** About this task **
Take every line containing "What" from the material and copy it.

** Data supplied **

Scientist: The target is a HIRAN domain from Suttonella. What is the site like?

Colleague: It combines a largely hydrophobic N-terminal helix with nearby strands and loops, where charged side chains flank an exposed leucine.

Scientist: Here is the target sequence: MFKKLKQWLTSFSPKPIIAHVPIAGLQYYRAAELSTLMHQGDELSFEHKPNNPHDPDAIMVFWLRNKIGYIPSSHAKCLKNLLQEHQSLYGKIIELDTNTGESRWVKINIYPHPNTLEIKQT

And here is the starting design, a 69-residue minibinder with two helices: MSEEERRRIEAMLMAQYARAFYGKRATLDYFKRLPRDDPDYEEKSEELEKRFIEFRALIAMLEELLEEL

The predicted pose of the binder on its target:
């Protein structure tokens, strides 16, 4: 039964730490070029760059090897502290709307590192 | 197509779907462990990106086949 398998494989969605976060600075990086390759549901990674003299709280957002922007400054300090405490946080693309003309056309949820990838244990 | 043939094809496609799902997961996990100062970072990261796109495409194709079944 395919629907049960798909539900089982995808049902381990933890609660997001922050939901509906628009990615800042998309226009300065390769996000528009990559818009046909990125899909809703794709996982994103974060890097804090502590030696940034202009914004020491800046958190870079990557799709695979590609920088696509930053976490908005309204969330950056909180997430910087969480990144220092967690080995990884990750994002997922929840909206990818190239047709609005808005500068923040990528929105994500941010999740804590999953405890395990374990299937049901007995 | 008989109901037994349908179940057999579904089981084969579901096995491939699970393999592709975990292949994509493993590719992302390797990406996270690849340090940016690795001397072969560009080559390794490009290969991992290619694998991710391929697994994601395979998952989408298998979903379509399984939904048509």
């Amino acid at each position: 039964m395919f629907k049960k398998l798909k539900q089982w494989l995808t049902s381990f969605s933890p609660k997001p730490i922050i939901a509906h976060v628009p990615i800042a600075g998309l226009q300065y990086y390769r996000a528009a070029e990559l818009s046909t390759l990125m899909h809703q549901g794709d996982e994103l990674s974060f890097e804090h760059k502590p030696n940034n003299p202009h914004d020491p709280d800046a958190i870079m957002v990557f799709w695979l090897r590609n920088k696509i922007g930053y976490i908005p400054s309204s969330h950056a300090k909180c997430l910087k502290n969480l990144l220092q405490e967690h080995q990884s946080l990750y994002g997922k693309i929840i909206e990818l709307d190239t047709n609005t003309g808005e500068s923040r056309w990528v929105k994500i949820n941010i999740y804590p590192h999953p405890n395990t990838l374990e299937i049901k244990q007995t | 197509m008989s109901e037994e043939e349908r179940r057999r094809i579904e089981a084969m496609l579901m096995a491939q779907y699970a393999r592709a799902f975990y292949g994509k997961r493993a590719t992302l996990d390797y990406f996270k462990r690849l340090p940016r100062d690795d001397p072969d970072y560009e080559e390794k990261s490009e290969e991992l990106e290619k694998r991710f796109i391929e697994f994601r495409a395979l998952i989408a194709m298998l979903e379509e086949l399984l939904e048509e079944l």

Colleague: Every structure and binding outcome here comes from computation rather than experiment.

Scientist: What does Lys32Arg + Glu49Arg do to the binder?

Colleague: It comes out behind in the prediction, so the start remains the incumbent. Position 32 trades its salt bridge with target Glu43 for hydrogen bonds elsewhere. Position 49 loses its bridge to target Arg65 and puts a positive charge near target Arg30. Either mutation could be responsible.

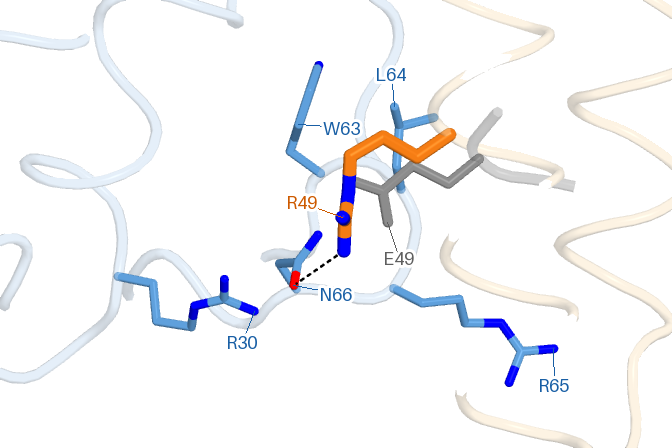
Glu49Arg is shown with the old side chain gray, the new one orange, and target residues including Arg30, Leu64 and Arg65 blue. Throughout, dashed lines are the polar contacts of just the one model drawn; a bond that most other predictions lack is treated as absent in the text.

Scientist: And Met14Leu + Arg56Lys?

** Task result **
Scientist: The target is a HIRAN domain from Suttonella. What is the site like?
Scientist: What does Lys32Arg + Glu49Arg do to the binder?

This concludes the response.